Bu üniteyle, zekât verebilecek herkesin zekâtını ibadet şuuruyla yerine getirmesini sağlamak, onlara rehberlik etmek ve emanetlerini ehline teslim etmenin tabanını hazırlamayı hedeflediklerini bildiren Erbaş, Başkanlık ve TDV’nin milletin emanet ettiği zekât, fitre, kurban, sadaka üzere bağışlarını büyük bir titizlikle, emanet şuuru, şeffaflık prensibi ve inanç duygusu içerisinde muhtaçlık sahiplerine ulaştırdığını vurguladı.
“zekât bağışımız 2021’de 112 milyon liraya yükseldi”
Erbaş, hayırseverlerin zekâtlarıyla bugüne kadar 300 binden fazla öğrenciye eğitim dayanağı verdiklerini aktararak, “2020’de 59 milyon olan zekât bağışımız, 2021’de 112 milyon liraya yükselmiştir.” bilgisini verdi.

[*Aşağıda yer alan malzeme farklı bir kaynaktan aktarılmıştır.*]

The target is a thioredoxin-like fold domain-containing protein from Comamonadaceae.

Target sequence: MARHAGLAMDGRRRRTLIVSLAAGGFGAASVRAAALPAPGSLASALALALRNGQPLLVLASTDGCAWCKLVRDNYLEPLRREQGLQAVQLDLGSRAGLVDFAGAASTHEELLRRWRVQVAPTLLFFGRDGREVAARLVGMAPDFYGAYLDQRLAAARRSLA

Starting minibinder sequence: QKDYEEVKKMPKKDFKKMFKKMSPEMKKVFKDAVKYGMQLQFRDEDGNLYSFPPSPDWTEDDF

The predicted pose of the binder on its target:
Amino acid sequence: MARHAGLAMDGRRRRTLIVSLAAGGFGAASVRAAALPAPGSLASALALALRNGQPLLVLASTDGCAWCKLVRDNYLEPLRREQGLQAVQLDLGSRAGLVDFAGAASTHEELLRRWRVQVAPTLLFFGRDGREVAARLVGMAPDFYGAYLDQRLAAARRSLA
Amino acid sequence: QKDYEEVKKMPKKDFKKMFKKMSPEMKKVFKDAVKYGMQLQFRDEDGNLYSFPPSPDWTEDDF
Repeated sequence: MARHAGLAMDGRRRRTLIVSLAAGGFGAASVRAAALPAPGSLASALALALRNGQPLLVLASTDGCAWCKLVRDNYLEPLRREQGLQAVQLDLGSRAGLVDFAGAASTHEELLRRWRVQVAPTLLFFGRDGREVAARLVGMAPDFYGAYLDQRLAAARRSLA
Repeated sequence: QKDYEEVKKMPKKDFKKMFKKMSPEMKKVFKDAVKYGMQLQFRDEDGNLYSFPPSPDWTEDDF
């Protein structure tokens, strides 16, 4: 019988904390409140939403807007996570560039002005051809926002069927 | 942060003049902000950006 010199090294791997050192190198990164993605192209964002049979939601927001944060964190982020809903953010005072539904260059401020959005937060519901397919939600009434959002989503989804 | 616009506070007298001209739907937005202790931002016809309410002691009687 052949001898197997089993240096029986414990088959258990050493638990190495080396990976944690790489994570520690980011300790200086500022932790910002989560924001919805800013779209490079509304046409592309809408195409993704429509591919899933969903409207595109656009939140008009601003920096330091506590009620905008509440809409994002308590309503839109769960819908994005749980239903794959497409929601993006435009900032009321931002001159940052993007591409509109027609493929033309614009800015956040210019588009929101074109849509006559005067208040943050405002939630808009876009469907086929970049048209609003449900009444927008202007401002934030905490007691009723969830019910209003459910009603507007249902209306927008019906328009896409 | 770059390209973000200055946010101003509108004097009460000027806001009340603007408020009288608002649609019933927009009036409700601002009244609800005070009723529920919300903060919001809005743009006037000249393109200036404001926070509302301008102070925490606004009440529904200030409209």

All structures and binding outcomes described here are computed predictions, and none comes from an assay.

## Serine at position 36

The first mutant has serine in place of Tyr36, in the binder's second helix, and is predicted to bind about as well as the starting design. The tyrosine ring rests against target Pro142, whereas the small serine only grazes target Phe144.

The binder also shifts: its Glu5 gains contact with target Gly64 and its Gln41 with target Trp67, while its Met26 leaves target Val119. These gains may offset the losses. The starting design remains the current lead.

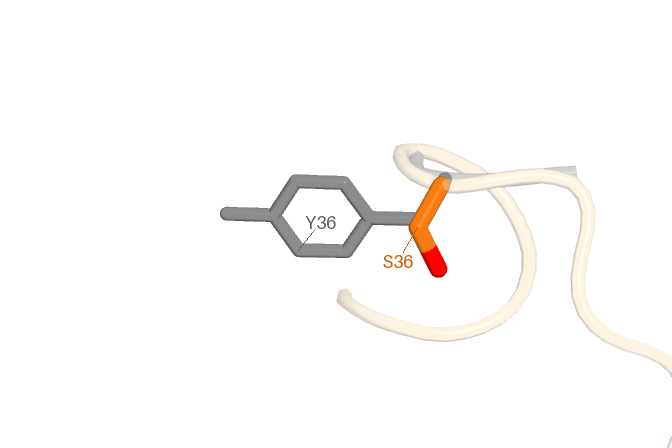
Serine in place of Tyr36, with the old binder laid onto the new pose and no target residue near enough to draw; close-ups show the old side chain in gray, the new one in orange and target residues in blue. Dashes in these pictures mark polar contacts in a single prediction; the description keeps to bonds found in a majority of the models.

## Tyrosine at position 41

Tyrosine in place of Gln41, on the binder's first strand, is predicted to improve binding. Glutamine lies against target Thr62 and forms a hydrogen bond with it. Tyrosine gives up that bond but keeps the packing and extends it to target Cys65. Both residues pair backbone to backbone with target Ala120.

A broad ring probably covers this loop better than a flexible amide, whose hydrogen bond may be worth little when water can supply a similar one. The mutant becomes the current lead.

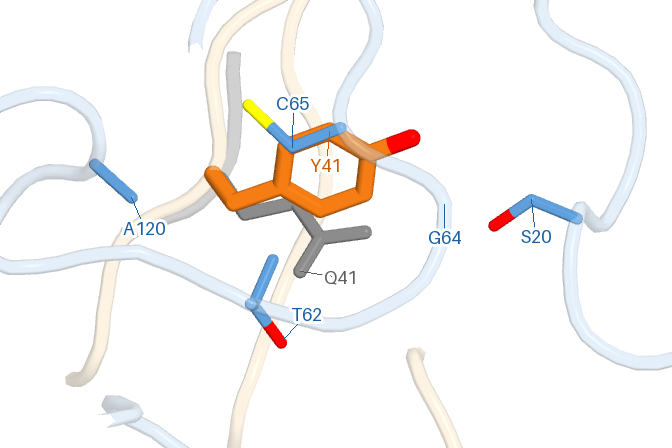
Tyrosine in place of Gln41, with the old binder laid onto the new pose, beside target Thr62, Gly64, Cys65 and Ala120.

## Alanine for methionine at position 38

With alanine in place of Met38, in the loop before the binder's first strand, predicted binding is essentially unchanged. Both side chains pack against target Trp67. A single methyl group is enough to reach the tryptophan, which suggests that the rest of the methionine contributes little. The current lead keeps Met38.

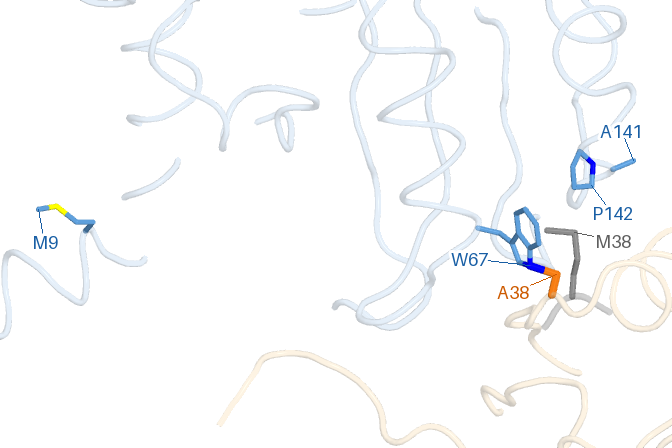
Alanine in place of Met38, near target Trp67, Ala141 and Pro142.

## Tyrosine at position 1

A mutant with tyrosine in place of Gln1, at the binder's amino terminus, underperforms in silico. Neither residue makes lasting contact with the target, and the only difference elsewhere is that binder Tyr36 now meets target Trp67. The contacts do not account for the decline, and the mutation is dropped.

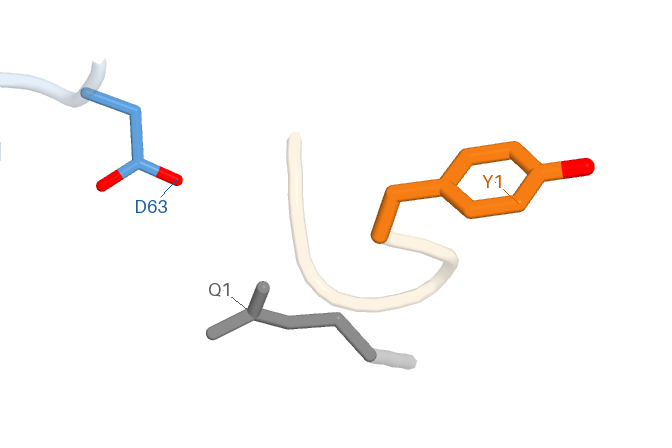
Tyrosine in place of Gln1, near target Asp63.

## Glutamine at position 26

Vatandaşların, “www.zekâthesapla.tdv.org” internet sayfasına girerek “Nakit ve Gayrimenkul”, “Zirai Mahsul” üzere başlıklarda mal varlıklarındaki zekât ölçülerini hesaplayabileceklerini aktaran Erbaş, “www.bagis.tdv.org” sayfasından ve İOS ve Android uygulamalardan TDV zekât hesaplama modülünü telefonlarına indirerek zekâtlarını hesaplayıp bağışta bulunulabileceğini hatırlattı.